Manhattan — The dream ending was there for the taking.
And Kansas couldn’t grab it.
OK. So maybe calling it a dream is a little dramatic. But given the nightmare that has been Kansas football for the last decade, winning in Manhattan on Saturday certainly would have qualified as a dream come true.
But the Jayhawks could not get it done.
Saturday’s 21-17 heartbreaker at Bill Snyder Family Stadium was not one of those could-not-get-it-done to the tune of 55-10 efforts either. This was a could-not-get-it-done-but-probably-should-have kind of day for Kansas (3-7 overall, 1-6 Big 12), and that’s what made it sting so much in the visiting locker room.
KU football falls to Kansas State in Manhattan Saturday afternoon.
“I felt like we were prepared to win this one,” said senior linebacker Joe Dineen. “We really felt like we were going to come in here and compete well and come away with a victory. So, yeah. This one hurts.”
There are so many layers to the concept of a dream ending at Kansas these days that it’s important to separate them out, even if the whole idea is irrelevant because of Saturday’s final score.
Yes, the Jayhawks had the ball, with a chance to win, at the very end the game. But the KU offense’s last-ditch attempt to come out on top in a back-and-forth battle ended with senior quarterback Peyton Bender’s empty hand coming forward with the ball on the ground behind him in the final 30 seconds.
Too bad, too. Bender played an otherwise solid game and appeared poised to play the role of hero as the clock ticked down.
The fumble that sealed KU’s fate wasn’t completely shades of Montell Cozart’s failed attempt to kill the clock in a home loss to South Dakota State back in 2015, Beaty’s first season.
But no one will call you crazy if your mind went there after this gaffe.
And then there’s the fast-approaching end for the seniors. Winning in Manhattan and snapping a nine-game losing streak to your in-state rival — heck, perhaps even being the final straw that pushes Snyder out and opens up a greater opportunity to compete in a series in which KU now has lost 23 of the last 27 times — certainly would have been the stuff of dreams for KU’s most experienced and longest suffering players.
Senior wideout Jeremiah Booker, who grabbed a nine-yard touchdown midway through the third quarter, talked a lot after the loss about finishing what he started and how that mentality would benefit him and his teammates later in life.

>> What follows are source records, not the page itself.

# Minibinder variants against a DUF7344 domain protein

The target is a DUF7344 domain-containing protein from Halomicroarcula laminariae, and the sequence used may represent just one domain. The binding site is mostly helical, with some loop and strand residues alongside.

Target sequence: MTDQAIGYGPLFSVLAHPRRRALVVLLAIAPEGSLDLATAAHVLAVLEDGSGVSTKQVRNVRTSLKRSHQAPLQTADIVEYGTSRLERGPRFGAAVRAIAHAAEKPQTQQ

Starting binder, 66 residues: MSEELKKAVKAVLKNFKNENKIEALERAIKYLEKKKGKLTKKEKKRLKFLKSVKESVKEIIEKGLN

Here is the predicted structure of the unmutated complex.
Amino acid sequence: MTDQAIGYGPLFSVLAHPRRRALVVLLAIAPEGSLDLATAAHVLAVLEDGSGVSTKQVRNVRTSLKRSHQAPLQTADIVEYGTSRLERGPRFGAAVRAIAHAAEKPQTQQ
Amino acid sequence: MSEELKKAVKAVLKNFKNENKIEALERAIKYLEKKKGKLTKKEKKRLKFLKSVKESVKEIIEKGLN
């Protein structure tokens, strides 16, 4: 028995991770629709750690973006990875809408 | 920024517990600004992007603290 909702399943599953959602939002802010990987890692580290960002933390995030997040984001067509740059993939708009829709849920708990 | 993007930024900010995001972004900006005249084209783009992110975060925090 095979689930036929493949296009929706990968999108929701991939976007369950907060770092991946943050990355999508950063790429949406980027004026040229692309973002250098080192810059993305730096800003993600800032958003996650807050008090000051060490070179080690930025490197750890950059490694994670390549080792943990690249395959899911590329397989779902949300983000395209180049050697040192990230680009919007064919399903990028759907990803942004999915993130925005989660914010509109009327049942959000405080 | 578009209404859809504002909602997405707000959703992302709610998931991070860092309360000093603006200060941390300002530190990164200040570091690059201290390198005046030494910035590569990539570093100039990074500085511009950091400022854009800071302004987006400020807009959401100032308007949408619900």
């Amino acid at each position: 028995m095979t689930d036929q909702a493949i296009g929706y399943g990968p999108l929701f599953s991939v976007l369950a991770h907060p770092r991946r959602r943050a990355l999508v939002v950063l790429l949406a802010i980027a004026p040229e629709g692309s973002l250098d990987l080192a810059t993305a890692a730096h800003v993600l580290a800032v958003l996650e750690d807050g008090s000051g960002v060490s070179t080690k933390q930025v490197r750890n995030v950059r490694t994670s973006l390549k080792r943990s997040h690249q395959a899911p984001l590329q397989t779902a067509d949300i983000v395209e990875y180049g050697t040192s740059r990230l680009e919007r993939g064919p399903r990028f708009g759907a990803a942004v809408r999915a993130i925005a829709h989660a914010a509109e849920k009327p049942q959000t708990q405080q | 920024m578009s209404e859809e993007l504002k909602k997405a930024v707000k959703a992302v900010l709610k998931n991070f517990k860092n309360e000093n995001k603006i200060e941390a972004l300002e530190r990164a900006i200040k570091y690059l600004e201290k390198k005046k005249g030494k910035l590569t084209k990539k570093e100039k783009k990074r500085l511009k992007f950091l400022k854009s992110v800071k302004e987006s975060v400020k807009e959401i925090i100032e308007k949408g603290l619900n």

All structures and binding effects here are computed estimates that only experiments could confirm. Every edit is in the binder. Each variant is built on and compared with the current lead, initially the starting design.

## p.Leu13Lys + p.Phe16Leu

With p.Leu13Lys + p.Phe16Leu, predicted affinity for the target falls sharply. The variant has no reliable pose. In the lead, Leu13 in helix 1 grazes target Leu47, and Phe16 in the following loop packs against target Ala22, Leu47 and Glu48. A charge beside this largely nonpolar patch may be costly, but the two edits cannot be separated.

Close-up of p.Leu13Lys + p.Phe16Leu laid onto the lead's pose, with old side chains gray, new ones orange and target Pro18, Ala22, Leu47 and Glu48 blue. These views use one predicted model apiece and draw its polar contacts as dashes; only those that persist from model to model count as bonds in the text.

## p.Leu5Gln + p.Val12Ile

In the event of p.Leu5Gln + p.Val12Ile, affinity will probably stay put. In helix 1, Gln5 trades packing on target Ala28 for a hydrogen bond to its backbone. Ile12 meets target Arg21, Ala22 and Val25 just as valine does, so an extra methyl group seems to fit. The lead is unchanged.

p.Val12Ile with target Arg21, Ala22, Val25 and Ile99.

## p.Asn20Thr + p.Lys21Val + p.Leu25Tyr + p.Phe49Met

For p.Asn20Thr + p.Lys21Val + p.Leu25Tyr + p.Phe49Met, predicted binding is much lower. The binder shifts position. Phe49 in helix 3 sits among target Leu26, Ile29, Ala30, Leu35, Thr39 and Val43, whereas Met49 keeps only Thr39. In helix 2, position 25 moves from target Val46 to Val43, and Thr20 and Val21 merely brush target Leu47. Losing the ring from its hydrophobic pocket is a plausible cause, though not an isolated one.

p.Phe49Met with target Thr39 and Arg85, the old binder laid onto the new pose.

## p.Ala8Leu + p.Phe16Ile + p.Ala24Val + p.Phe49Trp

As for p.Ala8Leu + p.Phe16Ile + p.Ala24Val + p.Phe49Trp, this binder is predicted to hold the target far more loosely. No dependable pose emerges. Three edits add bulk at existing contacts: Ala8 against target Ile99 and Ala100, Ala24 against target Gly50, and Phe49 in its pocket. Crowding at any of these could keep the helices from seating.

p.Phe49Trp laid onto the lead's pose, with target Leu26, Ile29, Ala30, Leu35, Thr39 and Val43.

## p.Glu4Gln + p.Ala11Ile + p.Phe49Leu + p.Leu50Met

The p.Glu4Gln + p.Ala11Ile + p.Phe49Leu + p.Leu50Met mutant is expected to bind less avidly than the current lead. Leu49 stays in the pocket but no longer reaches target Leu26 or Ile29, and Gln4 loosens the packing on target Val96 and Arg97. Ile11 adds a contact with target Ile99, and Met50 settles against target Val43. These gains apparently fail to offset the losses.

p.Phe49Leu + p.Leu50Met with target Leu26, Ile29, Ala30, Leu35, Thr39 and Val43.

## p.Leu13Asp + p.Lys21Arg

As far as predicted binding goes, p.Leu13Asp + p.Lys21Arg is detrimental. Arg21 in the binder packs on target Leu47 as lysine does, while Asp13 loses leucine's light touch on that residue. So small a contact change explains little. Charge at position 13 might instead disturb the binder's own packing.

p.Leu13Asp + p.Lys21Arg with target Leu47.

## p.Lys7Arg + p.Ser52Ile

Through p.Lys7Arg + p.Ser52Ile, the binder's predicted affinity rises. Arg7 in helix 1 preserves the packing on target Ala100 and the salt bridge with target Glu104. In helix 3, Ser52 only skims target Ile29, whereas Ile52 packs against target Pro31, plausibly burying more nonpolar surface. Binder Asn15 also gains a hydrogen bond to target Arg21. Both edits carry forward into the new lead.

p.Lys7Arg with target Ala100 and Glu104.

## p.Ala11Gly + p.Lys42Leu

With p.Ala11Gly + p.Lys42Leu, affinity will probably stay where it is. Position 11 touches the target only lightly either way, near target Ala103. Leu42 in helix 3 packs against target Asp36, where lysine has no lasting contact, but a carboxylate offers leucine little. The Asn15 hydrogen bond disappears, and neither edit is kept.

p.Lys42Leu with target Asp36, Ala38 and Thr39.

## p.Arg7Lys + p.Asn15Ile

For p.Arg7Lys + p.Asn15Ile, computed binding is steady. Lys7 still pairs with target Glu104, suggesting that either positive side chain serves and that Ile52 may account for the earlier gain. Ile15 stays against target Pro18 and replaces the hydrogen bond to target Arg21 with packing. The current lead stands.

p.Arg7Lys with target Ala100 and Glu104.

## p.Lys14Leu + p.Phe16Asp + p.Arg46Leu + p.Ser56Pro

Senior receiver Steven Sims Jr., whose 65-yard sprint to pay dirt actually gave Kansas a fourth-quarter lead, lamented a lost opportunity.
“Definitely,” said Sims, when asked if a win Saturday could’ve created a dream ending. “It could’ve been a spark, but it didn’t turn out that way. A lot of us guys, we wanted that Governor’s Cup bad. We’ve never had it. We played our heart out today, but we came up short.”
To some degree, every college football game ever played has its moments of imperfection. A missed assignment here. A slip there. A turnover or bad coaching decision elsewhere. And there were plenty of those on Saturday.
Muffed punts. Players hiding penalty flags. Complete chaos at times, comfortable confusion at others. Fumbled snaps. Dropped touchdowns. Unintentional onside kicks. It was all there. And for once it was not just on the Kansas side.
But mistakes happen when guys are playing hard. And there’s no denying that both sides did plenty of that in this one, even if it wasn’t always pretty and, at times, brought back memories of the classic futility battles of the 1980s between these two programs.
Those days eventually ended and once-far-fetched dreams of bowl victories and competing at the highest level came true from both programs, even if only temporarily for Kansas.
It’s hard to project which side is closer to regaining that glory today and Saturday’s game made that crystal clear.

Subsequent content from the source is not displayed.